■ What you will do:
Find the word "while" in the listing. Copy out each line where it occurs.

■ Exercise materials:
--

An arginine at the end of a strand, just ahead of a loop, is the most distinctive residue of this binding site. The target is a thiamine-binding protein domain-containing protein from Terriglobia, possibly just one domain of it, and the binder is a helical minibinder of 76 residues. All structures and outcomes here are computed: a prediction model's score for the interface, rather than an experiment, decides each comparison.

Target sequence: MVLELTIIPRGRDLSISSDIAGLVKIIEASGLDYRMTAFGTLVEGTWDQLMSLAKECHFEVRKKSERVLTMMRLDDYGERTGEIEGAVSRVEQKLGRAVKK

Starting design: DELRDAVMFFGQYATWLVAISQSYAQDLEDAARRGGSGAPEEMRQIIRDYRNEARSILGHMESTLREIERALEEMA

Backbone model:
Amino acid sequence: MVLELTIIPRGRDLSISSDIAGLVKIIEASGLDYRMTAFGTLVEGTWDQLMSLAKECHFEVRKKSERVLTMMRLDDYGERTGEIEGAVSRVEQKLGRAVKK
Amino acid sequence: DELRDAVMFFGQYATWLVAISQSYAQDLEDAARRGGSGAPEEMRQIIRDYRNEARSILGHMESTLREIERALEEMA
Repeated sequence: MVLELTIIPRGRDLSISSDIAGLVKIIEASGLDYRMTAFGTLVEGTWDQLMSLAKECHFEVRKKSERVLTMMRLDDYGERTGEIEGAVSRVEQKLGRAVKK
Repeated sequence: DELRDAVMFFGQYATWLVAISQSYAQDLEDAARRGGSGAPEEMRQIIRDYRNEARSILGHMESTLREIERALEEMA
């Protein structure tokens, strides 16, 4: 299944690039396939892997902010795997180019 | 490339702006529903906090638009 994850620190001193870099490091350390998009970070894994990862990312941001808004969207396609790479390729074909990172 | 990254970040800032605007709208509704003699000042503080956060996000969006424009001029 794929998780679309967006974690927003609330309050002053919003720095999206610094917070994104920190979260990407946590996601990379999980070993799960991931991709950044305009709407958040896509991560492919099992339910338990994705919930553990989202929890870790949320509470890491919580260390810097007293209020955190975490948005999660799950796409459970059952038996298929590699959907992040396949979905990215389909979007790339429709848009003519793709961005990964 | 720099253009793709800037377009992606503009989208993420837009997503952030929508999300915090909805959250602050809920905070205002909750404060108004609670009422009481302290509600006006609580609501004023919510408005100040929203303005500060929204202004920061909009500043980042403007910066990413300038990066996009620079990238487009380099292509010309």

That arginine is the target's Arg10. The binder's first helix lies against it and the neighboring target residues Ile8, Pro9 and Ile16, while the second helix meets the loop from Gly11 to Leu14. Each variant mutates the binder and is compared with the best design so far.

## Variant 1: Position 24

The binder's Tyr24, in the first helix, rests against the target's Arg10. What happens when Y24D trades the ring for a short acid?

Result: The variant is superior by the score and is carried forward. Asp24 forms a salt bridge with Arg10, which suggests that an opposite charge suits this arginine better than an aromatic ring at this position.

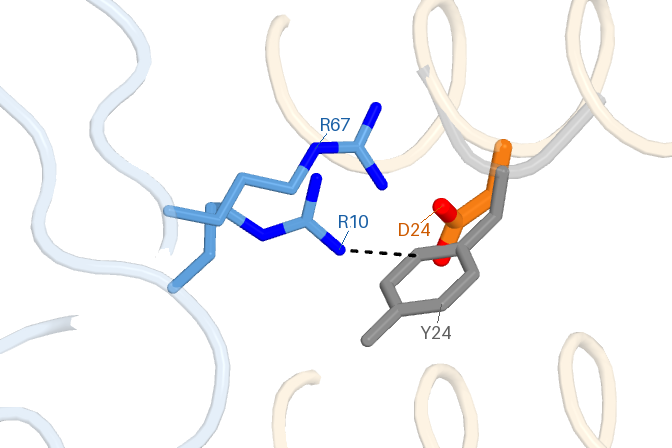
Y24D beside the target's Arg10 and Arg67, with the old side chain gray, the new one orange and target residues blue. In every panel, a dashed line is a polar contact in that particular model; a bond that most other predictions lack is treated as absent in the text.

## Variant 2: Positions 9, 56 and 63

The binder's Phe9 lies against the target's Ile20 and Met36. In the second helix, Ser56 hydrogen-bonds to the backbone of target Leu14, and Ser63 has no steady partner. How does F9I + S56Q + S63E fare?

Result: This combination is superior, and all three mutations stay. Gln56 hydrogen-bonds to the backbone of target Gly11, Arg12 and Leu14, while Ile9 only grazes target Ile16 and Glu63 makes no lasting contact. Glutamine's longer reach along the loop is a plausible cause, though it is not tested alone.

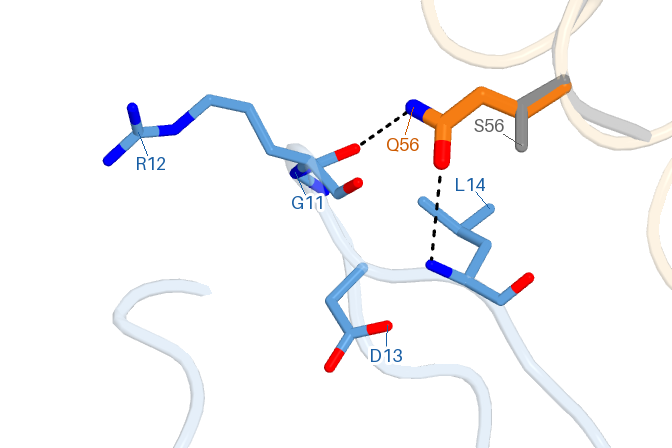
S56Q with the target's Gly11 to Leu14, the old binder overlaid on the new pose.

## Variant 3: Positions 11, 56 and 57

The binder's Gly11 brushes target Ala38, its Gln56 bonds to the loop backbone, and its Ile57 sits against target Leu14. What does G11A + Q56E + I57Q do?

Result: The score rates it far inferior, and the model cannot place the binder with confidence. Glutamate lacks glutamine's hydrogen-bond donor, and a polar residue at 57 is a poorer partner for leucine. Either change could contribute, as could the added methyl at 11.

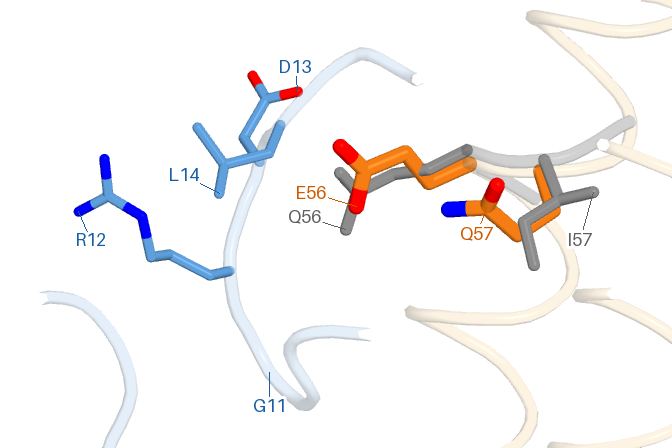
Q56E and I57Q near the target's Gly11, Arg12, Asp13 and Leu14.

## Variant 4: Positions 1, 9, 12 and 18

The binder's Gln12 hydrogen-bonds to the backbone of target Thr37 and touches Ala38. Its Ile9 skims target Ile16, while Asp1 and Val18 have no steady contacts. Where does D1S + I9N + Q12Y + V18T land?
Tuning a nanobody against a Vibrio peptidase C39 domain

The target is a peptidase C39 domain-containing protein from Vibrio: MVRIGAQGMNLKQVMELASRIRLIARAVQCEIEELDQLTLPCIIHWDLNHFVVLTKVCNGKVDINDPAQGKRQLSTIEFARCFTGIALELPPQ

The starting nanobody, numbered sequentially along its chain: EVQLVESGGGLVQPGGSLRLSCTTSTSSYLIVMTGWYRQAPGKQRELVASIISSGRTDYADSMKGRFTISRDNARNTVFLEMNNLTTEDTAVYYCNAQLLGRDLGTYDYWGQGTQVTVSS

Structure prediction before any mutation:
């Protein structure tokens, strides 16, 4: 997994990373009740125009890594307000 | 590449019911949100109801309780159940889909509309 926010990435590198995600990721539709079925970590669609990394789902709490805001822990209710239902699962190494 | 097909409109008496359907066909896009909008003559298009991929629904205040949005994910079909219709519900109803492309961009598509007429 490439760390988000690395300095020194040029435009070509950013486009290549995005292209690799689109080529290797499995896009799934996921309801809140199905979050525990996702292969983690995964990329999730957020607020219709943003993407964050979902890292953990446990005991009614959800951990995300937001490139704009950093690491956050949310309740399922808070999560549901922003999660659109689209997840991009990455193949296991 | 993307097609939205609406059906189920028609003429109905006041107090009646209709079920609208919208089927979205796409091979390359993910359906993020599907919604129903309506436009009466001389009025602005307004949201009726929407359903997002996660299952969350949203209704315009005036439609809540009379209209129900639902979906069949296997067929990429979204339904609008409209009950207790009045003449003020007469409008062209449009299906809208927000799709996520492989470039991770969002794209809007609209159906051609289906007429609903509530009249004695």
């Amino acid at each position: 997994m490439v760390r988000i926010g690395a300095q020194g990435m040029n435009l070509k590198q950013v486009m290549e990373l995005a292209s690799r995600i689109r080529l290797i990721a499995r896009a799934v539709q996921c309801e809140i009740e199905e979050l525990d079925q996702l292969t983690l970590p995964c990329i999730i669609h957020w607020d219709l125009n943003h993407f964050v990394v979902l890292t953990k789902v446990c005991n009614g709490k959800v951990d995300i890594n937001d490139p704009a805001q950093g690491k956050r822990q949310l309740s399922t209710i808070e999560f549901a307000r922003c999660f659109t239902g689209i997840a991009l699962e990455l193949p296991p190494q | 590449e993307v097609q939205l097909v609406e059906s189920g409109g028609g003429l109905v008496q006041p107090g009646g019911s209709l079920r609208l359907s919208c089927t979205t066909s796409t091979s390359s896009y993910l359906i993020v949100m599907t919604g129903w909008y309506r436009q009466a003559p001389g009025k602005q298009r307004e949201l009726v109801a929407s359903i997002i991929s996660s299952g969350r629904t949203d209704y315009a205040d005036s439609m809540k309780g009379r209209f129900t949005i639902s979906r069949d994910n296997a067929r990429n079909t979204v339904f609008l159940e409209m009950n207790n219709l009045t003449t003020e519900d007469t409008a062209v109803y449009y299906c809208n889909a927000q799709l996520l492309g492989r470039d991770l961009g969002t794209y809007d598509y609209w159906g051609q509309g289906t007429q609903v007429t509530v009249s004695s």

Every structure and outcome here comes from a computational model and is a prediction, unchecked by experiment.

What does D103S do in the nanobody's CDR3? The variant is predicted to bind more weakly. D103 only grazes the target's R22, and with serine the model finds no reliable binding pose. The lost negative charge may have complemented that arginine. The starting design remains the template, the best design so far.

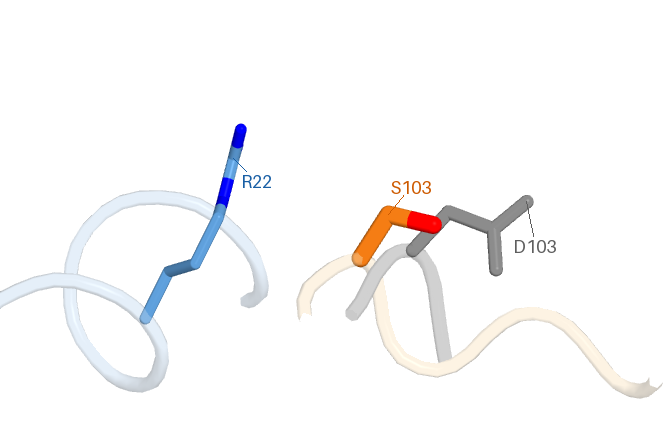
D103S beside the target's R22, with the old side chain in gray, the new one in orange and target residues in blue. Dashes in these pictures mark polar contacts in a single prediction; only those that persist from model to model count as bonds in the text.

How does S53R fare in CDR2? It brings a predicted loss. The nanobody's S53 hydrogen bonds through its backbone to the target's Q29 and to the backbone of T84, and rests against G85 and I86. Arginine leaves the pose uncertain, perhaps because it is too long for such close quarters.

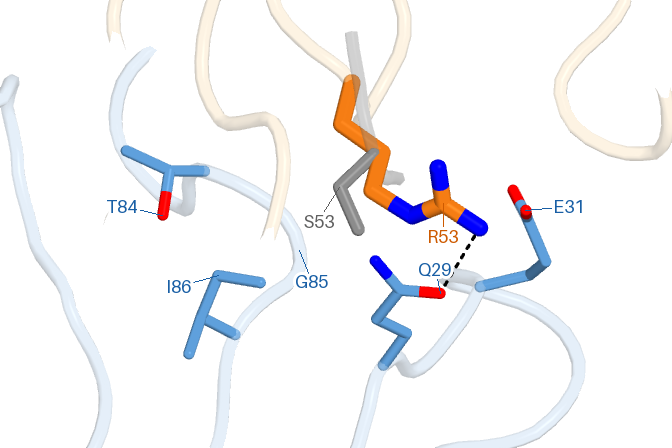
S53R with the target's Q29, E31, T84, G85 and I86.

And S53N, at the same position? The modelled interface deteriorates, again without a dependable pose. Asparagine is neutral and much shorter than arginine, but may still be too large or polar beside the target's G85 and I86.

--

■ Task response:
That arginine is the target's Arg10. The binder's first helix lies against it and the neighboring target residues Ile8, Pro9 and Ile16, while the second helix meets the loop from Gly11 to Leu14. Each variant mutates the binder and is compared with the best design so far.
Result: This combination is superior, and all three mutations stay. Gln56 hydrogen-bonds to the backbone of target Gly11, Arg12 and Leu14, while Ile9 only grazes target Ile16 and Glu63 makes no lasting contact. Glutamine's longer reach along the loop is a plausible cause, though it is not tested alone.
The binder's Gln12 hydrogen-bonds to the backbone of target Thr37 and touches Ala38. Its Ile9 skims target Ile16, while Asp1 and Val18 have no steady contacts. Where does D1S + I9N + Q12Y + V18T land?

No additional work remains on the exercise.